Entonces Ajnatón apareció en la puerta. Se detuvo a contemplar a su dios, Atón, ahora de un rojo claro, que se vislumbraba sobre el borde de los acantilados orientales. Sin embargo, en aquel acto no había sentido alguno de celebración. Alzó las manos en silenciosa adoración. Su aspecto transmitía futilidad y absurdo. Apartamos la vista respetuosamente, esperando no tener que imitarle.
—Ven, quiero enseñarte algo.
Se dio la vuelta y cojeando enfiló el pasillo, cubierto de arena. Yo le seguí, dejando a Jety de guardia. Caminamos durante un rato hasta toparnos con una espléndida puerta de madera tallada de doble hoja. La abrió e insistió en que yo entrase primero. Me encontré en una cámara cuadrada de altas paredes. No tenía techo; únicamente había tres paredes en las que un artista había plasmado una visión de la Vida Perfecta. Había pintado varios martín pescador en pleno vuelo, con sus alas blancas y negras cortando el aire inmóvil, dispuestos a zambullirse en el agua; había otros que ardían sobre las puntas de grandes cañas de papiro dos veces más altas que un hombre. De repente, ocurrió algo extraño: con un breve y agudo grito una forma apareció volando a toda velocidad; un destello de alas brillantes recorrió la cámara y desapareció, tal como había aparecido, en el interior de la pared. ¿Qué era lo que había visto? No podía creer a mis ojos.
Ajnatón dio una palmada y rió como un niño; le había encantado mi sorpresa.
—¡Son nidos escondidos en la pared! Lo ves, incluso a los pájaros se les puede engañar con el buen arte. ¡Creen que están realmente en el río!

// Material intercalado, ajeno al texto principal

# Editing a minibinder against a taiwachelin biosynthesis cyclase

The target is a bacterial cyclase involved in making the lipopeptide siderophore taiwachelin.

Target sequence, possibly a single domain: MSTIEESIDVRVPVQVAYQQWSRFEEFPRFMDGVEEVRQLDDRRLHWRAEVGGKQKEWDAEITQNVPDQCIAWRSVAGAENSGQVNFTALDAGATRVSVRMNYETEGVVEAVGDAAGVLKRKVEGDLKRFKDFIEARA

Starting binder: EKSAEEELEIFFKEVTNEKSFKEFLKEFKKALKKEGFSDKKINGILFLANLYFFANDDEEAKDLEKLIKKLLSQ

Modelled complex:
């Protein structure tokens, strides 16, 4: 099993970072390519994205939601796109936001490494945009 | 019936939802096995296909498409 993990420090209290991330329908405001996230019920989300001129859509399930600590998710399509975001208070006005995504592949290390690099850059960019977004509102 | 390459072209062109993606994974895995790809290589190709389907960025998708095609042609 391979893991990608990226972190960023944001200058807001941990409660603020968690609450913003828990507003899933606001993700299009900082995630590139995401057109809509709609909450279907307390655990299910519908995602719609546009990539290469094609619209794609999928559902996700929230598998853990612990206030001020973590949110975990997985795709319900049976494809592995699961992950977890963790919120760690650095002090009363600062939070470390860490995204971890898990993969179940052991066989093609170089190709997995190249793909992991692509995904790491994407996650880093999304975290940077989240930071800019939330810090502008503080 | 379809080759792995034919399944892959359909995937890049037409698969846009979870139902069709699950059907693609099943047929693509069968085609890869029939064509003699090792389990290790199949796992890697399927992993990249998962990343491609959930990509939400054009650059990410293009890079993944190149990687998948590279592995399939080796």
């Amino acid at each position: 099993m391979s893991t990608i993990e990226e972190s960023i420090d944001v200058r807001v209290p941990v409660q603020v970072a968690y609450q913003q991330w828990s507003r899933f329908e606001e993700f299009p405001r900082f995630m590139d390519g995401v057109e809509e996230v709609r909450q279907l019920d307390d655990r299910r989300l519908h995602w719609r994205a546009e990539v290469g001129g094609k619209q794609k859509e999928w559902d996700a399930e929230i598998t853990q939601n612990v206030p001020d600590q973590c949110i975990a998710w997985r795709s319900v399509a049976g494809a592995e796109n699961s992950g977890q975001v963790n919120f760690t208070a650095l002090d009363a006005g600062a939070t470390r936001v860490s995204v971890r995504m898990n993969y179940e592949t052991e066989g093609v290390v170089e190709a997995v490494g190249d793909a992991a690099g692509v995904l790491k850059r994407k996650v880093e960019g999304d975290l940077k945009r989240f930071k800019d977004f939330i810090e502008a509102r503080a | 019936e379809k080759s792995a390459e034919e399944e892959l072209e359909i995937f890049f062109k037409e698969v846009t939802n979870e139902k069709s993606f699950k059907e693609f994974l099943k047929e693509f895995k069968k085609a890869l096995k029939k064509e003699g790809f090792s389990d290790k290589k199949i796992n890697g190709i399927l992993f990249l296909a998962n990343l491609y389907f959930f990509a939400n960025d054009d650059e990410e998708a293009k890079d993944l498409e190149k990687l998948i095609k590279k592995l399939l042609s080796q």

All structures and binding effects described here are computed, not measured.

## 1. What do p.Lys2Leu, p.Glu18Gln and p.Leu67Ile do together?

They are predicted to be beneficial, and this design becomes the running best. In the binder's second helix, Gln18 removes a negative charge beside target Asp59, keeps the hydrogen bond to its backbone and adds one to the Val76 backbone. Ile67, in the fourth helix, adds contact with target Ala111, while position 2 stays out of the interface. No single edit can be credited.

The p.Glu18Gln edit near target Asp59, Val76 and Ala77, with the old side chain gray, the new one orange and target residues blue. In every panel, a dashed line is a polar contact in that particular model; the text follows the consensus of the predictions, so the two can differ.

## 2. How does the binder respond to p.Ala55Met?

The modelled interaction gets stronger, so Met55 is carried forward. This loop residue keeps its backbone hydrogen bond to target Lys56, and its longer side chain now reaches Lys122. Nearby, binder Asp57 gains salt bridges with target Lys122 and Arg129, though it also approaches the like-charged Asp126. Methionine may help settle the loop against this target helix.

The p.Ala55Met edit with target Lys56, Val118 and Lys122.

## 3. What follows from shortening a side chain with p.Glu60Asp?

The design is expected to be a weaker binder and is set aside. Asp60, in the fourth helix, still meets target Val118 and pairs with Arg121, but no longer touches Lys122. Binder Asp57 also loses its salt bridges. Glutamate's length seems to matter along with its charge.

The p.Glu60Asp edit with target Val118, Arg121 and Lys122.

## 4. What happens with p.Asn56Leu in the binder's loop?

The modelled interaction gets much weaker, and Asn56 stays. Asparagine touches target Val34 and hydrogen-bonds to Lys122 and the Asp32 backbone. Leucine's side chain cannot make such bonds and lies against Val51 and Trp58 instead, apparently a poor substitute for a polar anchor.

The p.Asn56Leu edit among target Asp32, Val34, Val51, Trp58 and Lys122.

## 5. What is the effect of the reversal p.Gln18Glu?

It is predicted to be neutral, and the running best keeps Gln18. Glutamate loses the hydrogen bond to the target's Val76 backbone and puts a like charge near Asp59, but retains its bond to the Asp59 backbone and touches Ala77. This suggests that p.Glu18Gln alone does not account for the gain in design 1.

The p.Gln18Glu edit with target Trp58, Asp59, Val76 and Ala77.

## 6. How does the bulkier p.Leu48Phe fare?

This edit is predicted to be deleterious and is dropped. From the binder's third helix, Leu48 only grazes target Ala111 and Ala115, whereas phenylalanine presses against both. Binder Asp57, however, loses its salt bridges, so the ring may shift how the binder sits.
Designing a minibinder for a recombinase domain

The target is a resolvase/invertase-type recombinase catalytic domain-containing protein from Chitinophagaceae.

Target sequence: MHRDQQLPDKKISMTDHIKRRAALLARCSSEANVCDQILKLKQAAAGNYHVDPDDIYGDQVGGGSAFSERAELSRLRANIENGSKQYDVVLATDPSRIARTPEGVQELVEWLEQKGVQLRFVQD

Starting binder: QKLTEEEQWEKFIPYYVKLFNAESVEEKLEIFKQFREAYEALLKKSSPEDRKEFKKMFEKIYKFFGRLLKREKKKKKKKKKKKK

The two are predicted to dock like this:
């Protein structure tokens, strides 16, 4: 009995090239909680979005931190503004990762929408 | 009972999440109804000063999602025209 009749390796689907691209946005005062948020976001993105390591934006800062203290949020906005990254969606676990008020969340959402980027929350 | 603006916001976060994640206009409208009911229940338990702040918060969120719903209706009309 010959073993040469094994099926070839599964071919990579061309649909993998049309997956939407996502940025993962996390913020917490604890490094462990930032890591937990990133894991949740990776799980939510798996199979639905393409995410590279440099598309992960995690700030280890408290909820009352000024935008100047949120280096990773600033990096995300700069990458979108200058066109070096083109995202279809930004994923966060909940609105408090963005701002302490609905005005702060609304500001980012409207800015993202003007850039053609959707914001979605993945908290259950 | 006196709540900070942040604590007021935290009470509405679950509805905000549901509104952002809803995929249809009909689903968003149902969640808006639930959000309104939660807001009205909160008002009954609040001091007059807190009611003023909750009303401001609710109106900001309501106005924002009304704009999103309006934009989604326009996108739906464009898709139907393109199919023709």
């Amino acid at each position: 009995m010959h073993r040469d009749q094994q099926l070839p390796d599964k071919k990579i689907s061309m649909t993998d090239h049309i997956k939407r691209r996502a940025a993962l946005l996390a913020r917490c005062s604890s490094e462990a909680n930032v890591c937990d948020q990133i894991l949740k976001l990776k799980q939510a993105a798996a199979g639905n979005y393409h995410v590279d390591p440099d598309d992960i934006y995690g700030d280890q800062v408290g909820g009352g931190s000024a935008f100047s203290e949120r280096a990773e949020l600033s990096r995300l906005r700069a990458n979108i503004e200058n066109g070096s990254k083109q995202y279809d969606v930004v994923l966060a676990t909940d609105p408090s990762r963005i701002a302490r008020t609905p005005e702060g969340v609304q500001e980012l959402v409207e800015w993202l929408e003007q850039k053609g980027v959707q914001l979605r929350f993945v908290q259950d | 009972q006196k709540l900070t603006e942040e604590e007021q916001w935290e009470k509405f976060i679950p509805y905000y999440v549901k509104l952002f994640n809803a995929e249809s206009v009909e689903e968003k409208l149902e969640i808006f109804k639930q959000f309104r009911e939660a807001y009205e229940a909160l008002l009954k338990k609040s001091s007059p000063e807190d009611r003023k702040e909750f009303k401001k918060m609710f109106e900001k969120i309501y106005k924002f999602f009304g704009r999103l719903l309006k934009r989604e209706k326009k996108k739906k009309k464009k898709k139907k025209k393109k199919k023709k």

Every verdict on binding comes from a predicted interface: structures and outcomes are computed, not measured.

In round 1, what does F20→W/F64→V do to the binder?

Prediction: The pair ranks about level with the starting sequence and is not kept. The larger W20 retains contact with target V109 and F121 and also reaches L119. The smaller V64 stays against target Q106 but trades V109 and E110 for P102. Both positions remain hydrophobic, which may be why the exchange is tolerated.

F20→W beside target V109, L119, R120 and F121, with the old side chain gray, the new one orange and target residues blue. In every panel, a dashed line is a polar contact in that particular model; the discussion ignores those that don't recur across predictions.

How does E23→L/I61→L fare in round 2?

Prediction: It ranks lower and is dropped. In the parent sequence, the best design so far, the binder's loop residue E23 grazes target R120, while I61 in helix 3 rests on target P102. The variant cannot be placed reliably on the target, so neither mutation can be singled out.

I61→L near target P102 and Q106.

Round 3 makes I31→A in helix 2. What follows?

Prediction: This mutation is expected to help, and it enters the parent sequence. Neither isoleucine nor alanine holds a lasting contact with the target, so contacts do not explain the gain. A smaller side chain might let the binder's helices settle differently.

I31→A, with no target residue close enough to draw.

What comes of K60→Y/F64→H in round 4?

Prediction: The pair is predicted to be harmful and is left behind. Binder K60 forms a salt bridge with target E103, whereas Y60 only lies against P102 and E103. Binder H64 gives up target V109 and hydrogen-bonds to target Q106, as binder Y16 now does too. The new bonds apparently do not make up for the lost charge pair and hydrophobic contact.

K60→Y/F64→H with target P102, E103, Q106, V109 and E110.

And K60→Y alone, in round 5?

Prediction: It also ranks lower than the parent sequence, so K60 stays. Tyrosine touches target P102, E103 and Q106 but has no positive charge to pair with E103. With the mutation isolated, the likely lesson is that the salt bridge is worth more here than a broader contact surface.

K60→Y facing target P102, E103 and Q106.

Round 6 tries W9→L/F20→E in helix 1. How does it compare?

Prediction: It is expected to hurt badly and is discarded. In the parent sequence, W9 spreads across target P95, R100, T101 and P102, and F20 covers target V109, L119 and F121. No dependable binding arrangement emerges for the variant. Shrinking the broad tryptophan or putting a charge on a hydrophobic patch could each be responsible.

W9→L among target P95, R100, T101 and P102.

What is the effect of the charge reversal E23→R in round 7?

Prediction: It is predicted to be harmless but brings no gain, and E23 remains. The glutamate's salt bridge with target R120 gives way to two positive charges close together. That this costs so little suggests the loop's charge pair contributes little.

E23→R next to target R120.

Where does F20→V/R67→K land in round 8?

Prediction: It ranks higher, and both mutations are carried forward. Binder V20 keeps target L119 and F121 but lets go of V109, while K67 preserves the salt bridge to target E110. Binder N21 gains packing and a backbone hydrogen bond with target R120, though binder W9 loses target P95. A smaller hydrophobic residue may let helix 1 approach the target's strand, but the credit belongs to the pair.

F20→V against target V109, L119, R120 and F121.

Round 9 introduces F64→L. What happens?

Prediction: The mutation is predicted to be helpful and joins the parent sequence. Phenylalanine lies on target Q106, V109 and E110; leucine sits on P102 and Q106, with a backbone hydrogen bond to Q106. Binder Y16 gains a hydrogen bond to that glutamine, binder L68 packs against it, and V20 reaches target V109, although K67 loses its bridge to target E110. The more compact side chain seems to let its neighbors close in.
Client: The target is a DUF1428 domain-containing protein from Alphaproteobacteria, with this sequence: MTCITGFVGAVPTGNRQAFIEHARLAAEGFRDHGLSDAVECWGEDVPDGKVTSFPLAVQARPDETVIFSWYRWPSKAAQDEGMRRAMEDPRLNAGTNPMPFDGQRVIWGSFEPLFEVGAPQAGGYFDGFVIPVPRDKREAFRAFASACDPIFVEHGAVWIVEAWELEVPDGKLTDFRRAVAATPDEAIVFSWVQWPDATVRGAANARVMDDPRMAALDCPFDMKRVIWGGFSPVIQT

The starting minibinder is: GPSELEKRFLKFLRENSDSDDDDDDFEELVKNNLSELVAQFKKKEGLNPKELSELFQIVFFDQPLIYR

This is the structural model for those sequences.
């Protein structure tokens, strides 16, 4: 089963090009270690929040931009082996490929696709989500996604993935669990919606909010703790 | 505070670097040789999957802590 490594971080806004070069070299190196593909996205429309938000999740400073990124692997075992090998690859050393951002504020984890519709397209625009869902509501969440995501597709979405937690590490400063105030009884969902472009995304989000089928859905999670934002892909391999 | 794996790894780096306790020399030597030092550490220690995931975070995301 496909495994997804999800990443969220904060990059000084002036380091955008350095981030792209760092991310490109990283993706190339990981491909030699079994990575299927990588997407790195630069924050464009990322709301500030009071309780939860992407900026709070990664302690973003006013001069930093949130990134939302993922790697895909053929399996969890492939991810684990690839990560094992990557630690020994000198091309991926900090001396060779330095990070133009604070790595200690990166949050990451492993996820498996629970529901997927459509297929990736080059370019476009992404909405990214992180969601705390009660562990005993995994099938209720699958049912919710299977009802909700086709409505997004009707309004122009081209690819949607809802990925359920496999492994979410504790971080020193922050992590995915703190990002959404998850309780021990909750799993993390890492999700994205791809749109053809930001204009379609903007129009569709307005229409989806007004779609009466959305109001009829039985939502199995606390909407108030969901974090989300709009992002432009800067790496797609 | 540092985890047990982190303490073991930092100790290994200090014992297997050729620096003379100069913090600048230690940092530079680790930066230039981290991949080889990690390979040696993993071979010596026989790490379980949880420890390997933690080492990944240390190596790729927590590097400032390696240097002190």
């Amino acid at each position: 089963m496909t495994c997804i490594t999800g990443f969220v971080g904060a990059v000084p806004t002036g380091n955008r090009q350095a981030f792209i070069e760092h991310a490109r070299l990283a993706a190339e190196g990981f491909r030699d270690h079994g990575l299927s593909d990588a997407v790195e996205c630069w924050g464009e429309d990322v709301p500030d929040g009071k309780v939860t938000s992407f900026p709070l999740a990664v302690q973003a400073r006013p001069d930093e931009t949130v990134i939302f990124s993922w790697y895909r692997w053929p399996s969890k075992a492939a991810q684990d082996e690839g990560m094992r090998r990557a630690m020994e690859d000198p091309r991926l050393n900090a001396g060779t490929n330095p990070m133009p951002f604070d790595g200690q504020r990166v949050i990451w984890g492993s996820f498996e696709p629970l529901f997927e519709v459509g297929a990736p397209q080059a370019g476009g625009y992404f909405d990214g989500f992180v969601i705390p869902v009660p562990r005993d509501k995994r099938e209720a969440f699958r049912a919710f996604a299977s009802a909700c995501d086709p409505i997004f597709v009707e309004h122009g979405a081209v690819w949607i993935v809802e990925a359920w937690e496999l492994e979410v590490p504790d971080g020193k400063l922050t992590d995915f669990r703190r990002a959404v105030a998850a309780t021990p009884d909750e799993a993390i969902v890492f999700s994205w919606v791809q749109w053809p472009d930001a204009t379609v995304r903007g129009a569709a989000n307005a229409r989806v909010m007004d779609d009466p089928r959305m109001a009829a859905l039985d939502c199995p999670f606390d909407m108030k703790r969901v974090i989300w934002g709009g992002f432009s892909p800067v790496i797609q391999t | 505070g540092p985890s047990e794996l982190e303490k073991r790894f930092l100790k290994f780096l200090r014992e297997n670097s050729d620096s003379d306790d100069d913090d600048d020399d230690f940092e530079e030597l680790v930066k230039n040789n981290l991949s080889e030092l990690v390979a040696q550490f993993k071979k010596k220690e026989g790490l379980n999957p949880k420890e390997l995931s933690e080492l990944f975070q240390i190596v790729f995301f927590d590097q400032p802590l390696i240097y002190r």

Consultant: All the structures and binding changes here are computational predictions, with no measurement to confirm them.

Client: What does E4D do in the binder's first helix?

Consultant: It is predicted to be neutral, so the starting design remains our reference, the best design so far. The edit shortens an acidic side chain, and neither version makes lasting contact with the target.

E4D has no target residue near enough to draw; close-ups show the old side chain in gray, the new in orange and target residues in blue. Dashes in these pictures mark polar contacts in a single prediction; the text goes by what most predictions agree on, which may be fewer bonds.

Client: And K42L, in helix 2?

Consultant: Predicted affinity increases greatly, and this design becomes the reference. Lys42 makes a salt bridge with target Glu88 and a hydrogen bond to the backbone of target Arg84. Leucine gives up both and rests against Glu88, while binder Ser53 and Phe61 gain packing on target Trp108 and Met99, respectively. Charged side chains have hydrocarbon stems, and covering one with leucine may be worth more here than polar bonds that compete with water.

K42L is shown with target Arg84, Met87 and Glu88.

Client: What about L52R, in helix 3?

Estaba entusiasmado con aquel mundo de apariencias, pero para mí aquello era otra prueba de que su perfecta ciudad de pintura, barro, luz y sombras no era más una simple ilusión. Había sido testigo del lado oscuro de su creación, había visto cómo funcionaba, y había entendido, por encima de todo, que había sido creada no por la belleza o por el poder, sino para dar miedo.